[Dataset records]
>>>>>

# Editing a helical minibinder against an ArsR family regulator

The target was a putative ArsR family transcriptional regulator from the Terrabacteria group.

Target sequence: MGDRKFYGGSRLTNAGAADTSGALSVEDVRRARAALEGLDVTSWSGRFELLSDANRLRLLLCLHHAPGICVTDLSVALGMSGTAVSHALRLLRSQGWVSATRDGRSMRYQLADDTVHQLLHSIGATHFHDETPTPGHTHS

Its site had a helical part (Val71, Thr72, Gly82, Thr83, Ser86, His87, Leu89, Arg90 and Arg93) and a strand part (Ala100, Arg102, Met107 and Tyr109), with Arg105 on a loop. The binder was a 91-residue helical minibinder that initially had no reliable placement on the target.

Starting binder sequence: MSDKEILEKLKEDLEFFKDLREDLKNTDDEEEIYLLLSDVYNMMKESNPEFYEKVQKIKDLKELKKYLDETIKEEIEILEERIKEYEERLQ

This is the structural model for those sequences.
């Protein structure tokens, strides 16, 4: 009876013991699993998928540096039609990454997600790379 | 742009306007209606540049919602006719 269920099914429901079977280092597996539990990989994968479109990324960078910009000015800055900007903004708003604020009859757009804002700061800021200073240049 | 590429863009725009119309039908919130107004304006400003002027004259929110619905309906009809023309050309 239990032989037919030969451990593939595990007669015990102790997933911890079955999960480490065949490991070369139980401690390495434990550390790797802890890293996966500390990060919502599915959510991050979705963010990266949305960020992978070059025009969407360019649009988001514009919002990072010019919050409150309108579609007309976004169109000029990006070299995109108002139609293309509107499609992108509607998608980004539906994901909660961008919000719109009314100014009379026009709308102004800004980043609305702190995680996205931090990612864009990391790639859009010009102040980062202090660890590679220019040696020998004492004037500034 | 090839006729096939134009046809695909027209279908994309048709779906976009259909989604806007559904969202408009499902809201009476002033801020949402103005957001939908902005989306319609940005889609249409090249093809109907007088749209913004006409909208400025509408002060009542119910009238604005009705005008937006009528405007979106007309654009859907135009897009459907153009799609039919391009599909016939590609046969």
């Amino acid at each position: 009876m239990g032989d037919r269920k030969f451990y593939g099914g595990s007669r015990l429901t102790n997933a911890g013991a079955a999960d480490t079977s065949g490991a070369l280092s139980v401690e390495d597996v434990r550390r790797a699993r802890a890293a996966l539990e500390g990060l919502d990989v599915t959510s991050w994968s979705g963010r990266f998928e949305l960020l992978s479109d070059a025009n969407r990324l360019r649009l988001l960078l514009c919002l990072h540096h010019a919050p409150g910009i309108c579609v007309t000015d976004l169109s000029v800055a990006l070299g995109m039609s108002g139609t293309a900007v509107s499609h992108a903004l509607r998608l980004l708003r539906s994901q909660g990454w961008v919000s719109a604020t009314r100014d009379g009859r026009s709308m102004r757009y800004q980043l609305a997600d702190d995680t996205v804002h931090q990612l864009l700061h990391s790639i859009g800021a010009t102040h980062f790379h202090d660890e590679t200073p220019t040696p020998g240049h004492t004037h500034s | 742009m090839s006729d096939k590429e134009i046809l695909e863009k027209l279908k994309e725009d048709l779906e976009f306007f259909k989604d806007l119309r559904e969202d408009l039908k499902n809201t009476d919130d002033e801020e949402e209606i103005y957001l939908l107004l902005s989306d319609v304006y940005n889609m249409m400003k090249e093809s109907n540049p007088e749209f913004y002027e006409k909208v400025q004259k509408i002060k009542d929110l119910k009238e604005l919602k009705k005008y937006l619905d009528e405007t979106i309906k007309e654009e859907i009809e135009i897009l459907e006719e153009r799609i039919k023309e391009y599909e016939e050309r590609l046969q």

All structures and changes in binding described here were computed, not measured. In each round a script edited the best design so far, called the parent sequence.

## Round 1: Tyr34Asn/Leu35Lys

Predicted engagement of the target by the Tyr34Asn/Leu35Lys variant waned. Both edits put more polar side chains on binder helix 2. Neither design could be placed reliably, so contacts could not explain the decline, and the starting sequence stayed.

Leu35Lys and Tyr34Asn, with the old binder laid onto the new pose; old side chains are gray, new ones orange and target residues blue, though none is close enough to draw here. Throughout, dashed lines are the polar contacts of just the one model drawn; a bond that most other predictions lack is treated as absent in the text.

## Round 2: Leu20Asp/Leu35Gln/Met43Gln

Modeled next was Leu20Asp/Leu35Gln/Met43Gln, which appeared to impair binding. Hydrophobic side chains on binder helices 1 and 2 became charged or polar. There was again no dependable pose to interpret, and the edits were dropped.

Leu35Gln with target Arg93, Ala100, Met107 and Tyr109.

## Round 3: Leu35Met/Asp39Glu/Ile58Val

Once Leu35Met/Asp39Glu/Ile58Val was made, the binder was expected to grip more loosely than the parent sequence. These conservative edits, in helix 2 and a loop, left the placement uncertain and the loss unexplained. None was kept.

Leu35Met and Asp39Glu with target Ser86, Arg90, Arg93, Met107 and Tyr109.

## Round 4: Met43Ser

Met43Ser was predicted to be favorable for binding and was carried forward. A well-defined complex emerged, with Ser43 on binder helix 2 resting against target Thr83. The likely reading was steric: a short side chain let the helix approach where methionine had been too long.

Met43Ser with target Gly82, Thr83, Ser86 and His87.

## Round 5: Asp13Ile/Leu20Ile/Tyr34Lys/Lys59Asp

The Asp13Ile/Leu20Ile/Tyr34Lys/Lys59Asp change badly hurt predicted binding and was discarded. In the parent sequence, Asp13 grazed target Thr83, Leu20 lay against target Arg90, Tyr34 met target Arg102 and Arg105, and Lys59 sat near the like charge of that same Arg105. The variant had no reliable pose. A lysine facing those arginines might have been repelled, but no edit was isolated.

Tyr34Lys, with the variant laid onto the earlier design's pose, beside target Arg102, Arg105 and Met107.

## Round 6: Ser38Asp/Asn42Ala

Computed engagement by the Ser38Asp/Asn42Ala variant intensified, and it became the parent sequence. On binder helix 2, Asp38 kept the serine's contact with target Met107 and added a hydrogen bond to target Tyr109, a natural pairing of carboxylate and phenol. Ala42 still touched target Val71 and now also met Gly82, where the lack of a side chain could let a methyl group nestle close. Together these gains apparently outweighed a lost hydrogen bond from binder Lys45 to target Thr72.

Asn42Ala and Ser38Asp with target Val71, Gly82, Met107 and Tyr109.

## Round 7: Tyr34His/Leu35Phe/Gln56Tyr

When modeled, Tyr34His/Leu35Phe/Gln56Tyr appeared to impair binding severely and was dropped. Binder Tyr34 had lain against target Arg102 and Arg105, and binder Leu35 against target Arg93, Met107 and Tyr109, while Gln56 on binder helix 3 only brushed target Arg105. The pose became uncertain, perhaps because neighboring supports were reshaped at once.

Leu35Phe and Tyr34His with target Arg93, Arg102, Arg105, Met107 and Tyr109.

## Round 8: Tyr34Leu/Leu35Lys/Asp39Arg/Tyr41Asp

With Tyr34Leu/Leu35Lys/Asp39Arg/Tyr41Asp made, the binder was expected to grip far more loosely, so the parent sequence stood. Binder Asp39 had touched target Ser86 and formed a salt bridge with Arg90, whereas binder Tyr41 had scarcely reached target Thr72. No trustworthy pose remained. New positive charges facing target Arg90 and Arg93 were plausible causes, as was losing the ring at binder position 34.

<<<<<

Start at the first line and transcribe the data exactly through the last.

# Editing a helical minibinder against an ArsR family regulator

The target was a putative ArsR family transcriptional regulator from the Terrabacteria group.

Target sequence: MGDRKFYGGSRLTNAGAADTSGALSVEDVRRARAALEGLDVTSWSGRFELLSDANRLRLLLCLHHAPGICVTDLSVALGMSGTAVSHALRLLRSQGWVSATRDGRSMRYQLADDTVHQLLHSIGATHFHDETPTPGHTHS

Its site had a helical part (Val71, Thr72, Gly82, Thr83, Ser86, His87, Leu89, Arg90 and Arg93) and a strand part (Ala100, Arg102, Met107 and Tyr109), with Arg105 on a loop. The binder was a 91-residue helical minibinder that initially had no reliable placement on the target.

Starting binder sequence: MSDKEILEKLKEDLEFFKDLREDLKNTDDEEEIYLLLSDVYNMMKESNPEFYEKVQKIKDLKELKKYLDETIKEEIEILEERIKEYEERLQ

This is the structural model for those sequences.
């Protein structure tokens, strides 16, 4: 009876013991699993998928540096039609990454997600790379 | 742009306007209606540049919602006719 269920099914429901079977280092597996539990990989994968479109990324960078910009000015800055900007903004708003604020009859757009804002700061800021200073240049 | 590429863009725009119309039908919130107004304006400003002027004259929110619905309906009809023309050309 239990032989037919030969451990593939595990007669015990102790997933911890079955999960480490065949490991070369139980401690390495434990550390790797802890890293996966500390990060919502599915959510991050979705963010990266949305960020992978070059025009969407360019649009988001514009919002990072010019919050409150309108579609007309976004169109000029990006070299995109108002139609293309509107499609992108509607998608980004539906994901909660961008919000719109009314100014009379026009709308102004800004980043609305702190995680996205931090990612864009990391790639859009010009102040980062202090660890590679220019040696020998004492004037500034 | 090839006729096939134009046809695909027209279908994309048709779906976009259909989604806007559904969202408009499902809201009476002033801020949402103005957001939908902005989306319609940005889609249409090249093809109907007088749209913004006409909208400025509408002060009542119910009238604005009705005008937006009528405007979106007309654009859907135009897009459907153009799609039919391009599909016939590609046969």
């Amino acid at each position: 009876m239990g032989d037919r269920k030969f451990y593939g099914g595990s007669r015990l429901t102790n997933a911890g013991a079955a999960d480490t079977s065949g490991a070369l280092s139980v401690e390495d597996v434990r550390r790797a699993r802890a890293a996966l539990e500390g990060l919502d990989v599915t959510s991050w994968s979705g963010r990266f998928e949305l960020l992978s479109d070059a025009n969407r990324l360019r649009l988001l960078l514009c919002l990072h540096h010019a919050p409150g910009i309108c579609v007309t000015d976004l169109s000029v800055a990006l070299g995109m039609s108002g139609t293309a900007v509107s499609h992108a903004l509607r998608l980004l708003r539906s994901q909660g990454w961008v919000s719109a604020t009314r100014d009379g009859r026009s709308m102004r757009y800004q980043l609305a997600d702190d995680t996205v804002h931090q990612l864009l700061h990391s790639i859009g800021a010009t102040h980062f790379h202090d660890e590679t200073p220019t040696p020998g240049h004492t004037h500034s | 742009m090839s006729d096939k590429e134009i046809l695909e863009k027209l279908k994309e725009d048709l779906e976009f306007f259909k989604d806007l119309r559904e969202d408009l039908k499902n809201t009476d919130d002033e801020e949402e209606i103005y957001l939908l107004l902005s989306d319609v304006y940005n889609m249409m400003k090249e093809s109907n540049p007088e749209f913004y002027e006409k909208v400025q004259k509408i002060k009542d929110l119910k009238e604005l919602k009705k005008y937006l619905d009528e405007t979106i309906k007309e654009e859907i009809e135009i897009l459907e006719e153009r799609i039919k023309e391009y599909e016939e050309r590609l046969q």

All structures and changes in binding described here were computed, not measured. In each round a script edited the best design so far, called the parent sequence.

## Round 1: Tyr34Asn/Leu35Lys

Predicted engagement of the target by the Tyr34Asn/Leu35Lys variant waned. Both edits put more polar side chains on binder helix 2. Neither design could be placed reliably, so contacts could not explain the decline, and the starting sequence stayed.

Leu35Lys and Tyr34Asn, with the old binder laid onto the new pose; old side chains are gray, new ones orange and target residues blue, though none is close enough to draw here. Throughout, dashed lines are the polar contacts of just the one model drawn; a bond that most other predictions lack is treated as absent in the text.

## Round 2: Leu20Asp/Leu35Gln/Met43Gln

Modeled next was Leu20Asp/Leu35Gln/Met43Gln, which appeared to impair binding. Hydrophobic side chains on binder helices 1 and 2 became charged or polar. There was again no dependable pose to interpret, and the edits were dropped.

Leu35Gln with target Arg93, Ala100, Met107 and Tyr109.

## Round 3: Leu35Met/Asp39Glu/Ile58Val

Once Leu35Met/Asp39Glu/Ile58Val was made, the binder was expected to grip more loosely than the parent sequence. These conservative edits, in helix 2 and a loop, left the placement uncertain and the loss unexplained. None was kept.

Leu35Met and Asp39Glu with target Ser86, Arg90, Arg93, Met107 and Tyr109.

## Round 4: Met43Ser

Met43Ser was predicted to be favorable for binding and was carried forward. A well-defined complex emerged, with Ser43 on binder helix 2 resting against target Thr83. The likely reading was steric: a short side chain let the helix approach where methionine had been too long.

Met43Ser with target Gly82, Thr83, Ser86 and His87.

## Round 5: Asp13Ile/Leu20Ile/Tyr34Lys/Lys59Asp

The Asp13Ile/Leu20Ile/Tyr34Lys/Lys59Asp change badly hurt predicted binding and was discarded. In the parent sequence, Asp13 grazed target Thr83, Leu20 lay against target Arg90, Tyr34 met target Arg102 and Arg105, and Lys59 sat near the like charge of that same Arg105. The variant had no reliable pose. A lysine facing those arginines might have been repelled, but no edit was isolated.

Tyr34Lys, with the variant laid onto the earlier design's pose, beside target Arg102, Arg105 and Met107.

## Round 6: Ser38Asp/Asn42Ala

Computed engagement by the Ser38Asp/Asn42Ala variant intensified, and it became the parent sequence. On binder helix 2, Asp38 kept the serine's contact with target Met107 and added a hydrogen bond to target Tyr109, a natural pairing of carboxylate and phenol. Ala42 still touched target Val71 and now also met Gly82, where the lack of a side chain could let a methyl group nestle close. Together these gains apparently outweighed a lost hydrogen bond from binder Lys45 to target Thr72.

Asn42Ala and Ser38Asp with target Val71, Gly82, Met107 and Tyr109.

## Round 7: Tyr34His/Leu35Phe/Gln56Tyr

When modeled, Tyr34His/Leu35Phe/Gln56Tyr appeared to impair binding severely and was dropped. Binder Tyr34 had lain against target Arg102 and Arg105, and binder Leu35 against target Arg93, Met107 and Tyr109, while Gln56 on binder helix 3 only brushed target Arg105. The pose became uncertain, perhaps because neighboring supports were reshaped at once.

Leu35Phe and Tyr34His with target Arg93, Arg102, Arg105, Met107 and Tyr109.

## Round 8: Tyr34Leu/Leu35Lys/Asp39Arg/Tyr41Asp

With Tyr34Leu/Leu35Lys/Asp39Arg/Tyr41Asp made, the binder was expected to grip far more loosely, so the parent sequence stood. Binder Asp39 had touched target Ser86 and formed a salt bridge with Arg90, whereas binder Tyr41 had scarcely reached target Thr72. No trustworthy pose remained. New positive charges facing target Arg90 and Arg93 were plausible causes, as was losing the ring at binder position 34.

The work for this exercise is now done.